PROBLEM DESCRIPTION:
The task calls for every entry to be printed word for word, without the images.

DATASET RECORDS:
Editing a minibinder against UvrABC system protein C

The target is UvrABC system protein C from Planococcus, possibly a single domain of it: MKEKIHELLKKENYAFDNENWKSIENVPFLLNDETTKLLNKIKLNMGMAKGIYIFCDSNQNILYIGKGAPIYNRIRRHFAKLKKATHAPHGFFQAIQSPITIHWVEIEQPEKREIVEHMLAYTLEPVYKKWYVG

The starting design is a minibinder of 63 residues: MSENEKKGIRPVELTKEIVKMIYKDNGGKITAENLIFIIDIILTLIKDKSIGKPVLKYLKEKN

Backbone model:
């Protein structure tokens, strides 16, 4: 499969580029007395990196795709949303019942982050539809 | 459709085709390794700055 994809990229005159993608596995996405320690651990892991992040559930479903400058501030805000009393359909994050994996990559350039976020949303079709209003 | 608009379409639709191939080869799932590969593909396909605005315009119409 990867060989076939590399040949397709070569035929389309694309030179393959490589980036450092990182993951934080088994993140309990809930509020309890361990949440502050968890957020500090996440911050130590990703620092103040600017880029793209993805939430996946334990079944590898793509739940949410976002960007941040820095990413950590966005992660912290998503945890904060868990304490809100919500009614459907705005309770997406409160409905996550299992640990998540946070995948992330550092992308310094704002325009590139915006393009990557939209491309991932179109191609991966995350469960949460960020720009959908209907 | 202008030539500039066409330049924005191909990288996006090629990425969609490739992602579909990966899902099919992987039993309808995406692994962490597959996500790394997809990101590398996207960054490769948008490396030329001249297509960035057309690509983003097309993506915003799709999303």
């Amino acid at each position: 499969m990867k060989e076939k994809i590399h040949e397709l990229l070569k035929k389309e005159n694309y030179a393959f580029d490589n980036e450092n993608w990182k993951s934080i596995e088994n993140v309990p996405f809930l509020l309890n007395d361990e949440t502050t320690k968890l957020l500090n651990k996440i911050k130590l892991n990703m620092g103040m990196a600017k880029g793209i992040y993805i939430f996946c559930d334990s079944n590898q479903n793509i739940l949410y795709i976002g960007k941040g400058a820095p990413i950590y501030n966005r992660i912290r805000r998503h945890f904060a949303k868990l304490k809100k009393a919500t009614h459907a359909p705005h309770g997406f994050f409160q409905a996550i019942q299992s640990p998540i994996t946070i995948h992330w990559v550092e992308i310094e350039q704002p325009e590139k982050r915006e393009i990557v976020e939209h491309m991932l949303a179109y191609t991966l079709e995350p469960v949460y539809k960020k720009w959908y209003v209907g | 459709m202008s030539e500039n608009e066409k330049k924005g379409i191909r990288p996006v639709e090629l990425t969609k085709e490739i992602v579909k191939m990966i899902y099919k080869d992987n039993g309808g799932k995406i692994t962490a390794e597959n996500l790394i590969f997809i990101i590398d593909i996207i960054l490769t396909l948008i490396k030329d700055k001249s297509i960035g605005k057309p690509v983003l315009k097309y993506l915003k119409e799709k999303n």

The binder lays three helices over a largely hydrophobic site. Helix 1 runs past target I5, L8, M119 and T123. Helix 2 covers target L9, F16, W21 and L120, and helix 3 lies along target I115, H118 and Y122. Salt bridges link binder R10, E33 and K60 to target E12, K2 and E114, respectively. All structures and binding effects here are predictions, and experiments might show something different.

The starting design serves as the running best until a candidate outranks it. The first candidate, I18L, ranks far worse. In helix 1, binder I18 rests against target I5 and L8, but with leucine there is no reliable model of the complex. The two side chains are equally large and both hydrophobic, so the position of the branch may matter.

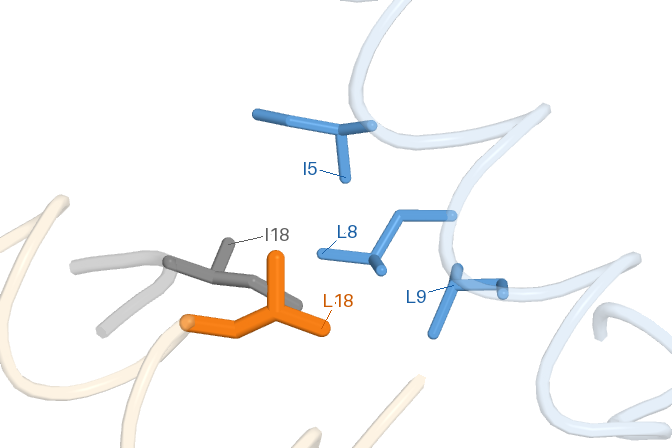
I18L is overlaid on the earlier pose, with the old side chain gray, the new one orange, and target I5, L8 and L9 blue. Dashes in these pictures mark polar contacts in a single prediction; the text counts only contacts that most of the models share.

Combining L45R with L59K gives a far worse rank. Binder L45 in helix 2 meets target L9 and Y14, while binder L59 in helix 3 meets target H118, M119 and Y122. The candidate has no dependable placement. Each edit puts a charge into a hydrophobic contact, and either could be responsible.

THE COMPLETED TASK:
Editing a minibinder against UvrABC system protein C

The target is UvrABC system protein C from Planococcus, possibly a single domain of it: MKEKIHELLKKENYAFDNENWKSIENVPFLLNDETTKLLNKIKLNMGMAKGIYIFCDSNQNILYIGKGAPIYNRIRRHFAKLKKATHAPHGFFQAIQSPITIHWVEIEQPEKREIVEHMLAYTLEPVYKKWYVG

The starting design is a minibinder of 63 residues: MSENEKKGIRPVELTKEIVKMIYKDNGGKITAENLIFIIDIILTLIKDKSIGKPVLKYLKEKN

Backbone model:
């Protein structure tokens, strides 16, 4: 499969580029007395990196795709949303019942982050539809 | 459709085709390794700055 994809990229005159993608596995996405320690651990892991992040559930479903400058501030805000009393359909994050994996990559350039976020949303079709209003 | 608009379409639709191939080869799932590969593909396909605005315009119409 990867060989076939590399040949397709070569035929389309694309030179393959490589980036450092990182993951934080088994993140309990809930509020309890361990949440502050968890957020500090996440911050130590990703620092103040600017880029793209993805939430996946334990079944590898793509739940949410976002960007941040820095990413950590966005992660912290998503945890904060868990304490809100919500009614459907705005309770997406409160409905996550299992640990998540946070995948992330550092992308310094704002325009590139915006393009990557939209491309991932179109191609991966995350469960949460960020720009959908209907 | 202008030539500039066409330049924005191909990288996006090629990425969609490739992602579909990966899902099919992987039993309808995406692994962490597959996500790394997809990101590398996207960054490769948008490396030329001249297509960035057309690509983003097309993506915003799709999303």
């Amino acid at each position: 499969m990867k060989e076939k994809i590399h040949e397709l990229l070569k035929k389309e005159n694309y030179a393959f580029d490589n980036e450092n993608w990182k993951s934080i596995e088994n993140v309990p996405f809930l509020l309890n007395d361990e949440t502050t320690k968890l957020l500090n651990k996440i911050k130590l892991n990703m620092g103040m990196a600017k880029g793209i992040y993805i939430f996946c559930d334990s079944n590898q479903n793509i739940l949410y795709i976002g960007k941040g400058a820095p990413i950590y501030n966005r992660i912290r805000r998503h945890f904060a949303k868990l304490k809100k009393a919500t009614h459907a359909p705005h309770g997406f994050f409160q409905a996550i019942q299992s640990p998540i994996t946070i995948h992330w990559v550092e992308i310094e350039q704002p325009e590139k982050r915006e393009i990557v976020e939209h491309m991932l949303a179109y191609t991966l079709e995350p469960v949460y539809k960020k720009w959908y209003v209907g | 459709m202008s030539e500039n608009e066409k330049k924005g379409i191909r990288p996006v639709e090629l990425t969609k085709e490739i992602v579909k191939m990966i899902y099919k080869d992987n039993g309808g799932k995406i692994t962490a390794e597959n996500l790394i590969f997809i990101i590398d593909i996207i960054l490769t396909l948008i490396k030329d700055k001249s297509i960035g605005k057309p690509v983003l315009k097309y993506l915003k119409e799709k999303n």

The binder lays three helices over a largely hydrophobic site. Helix 1 runs past target I5, L8, M119 and T123. Helix 2 covers target L9, F16, W21 and L120, and helix 3 lies along target I115, H118 and Y122. Salt bridges link binder R10, E33 and K60 to target E12, K2 and E114, respectively. All structures and binding effects here are predictions, and experiments might show something different.

The starting design serves as the running best until a candidate outranks it. The first candidate, I18L, ranks far worse. In helix 1, binder I18 rests against target I5 and L8, but with leucine there is no reliable model of the complex. The two side chains are equally large and both hydrophobic, so the position of the branch may matter.

I18L is overlaid on the earlier pose, with the old side chain gray, the new one orange, and target I5, L8 and L9 blue. Dashes in these pictures mark polar contacts in a single prediction; the text counts only contacts that most of the models share.

Combining L45R with L59K gives a far worse rank. Binder L45 in helix 2 meets target L9 and Y14, while binder L59 in helix 3 meets target H118, M119 and Y122. The candidate has no dependable placement. Each edit puts a charge into a hydrophobic contact, and either could be responsible.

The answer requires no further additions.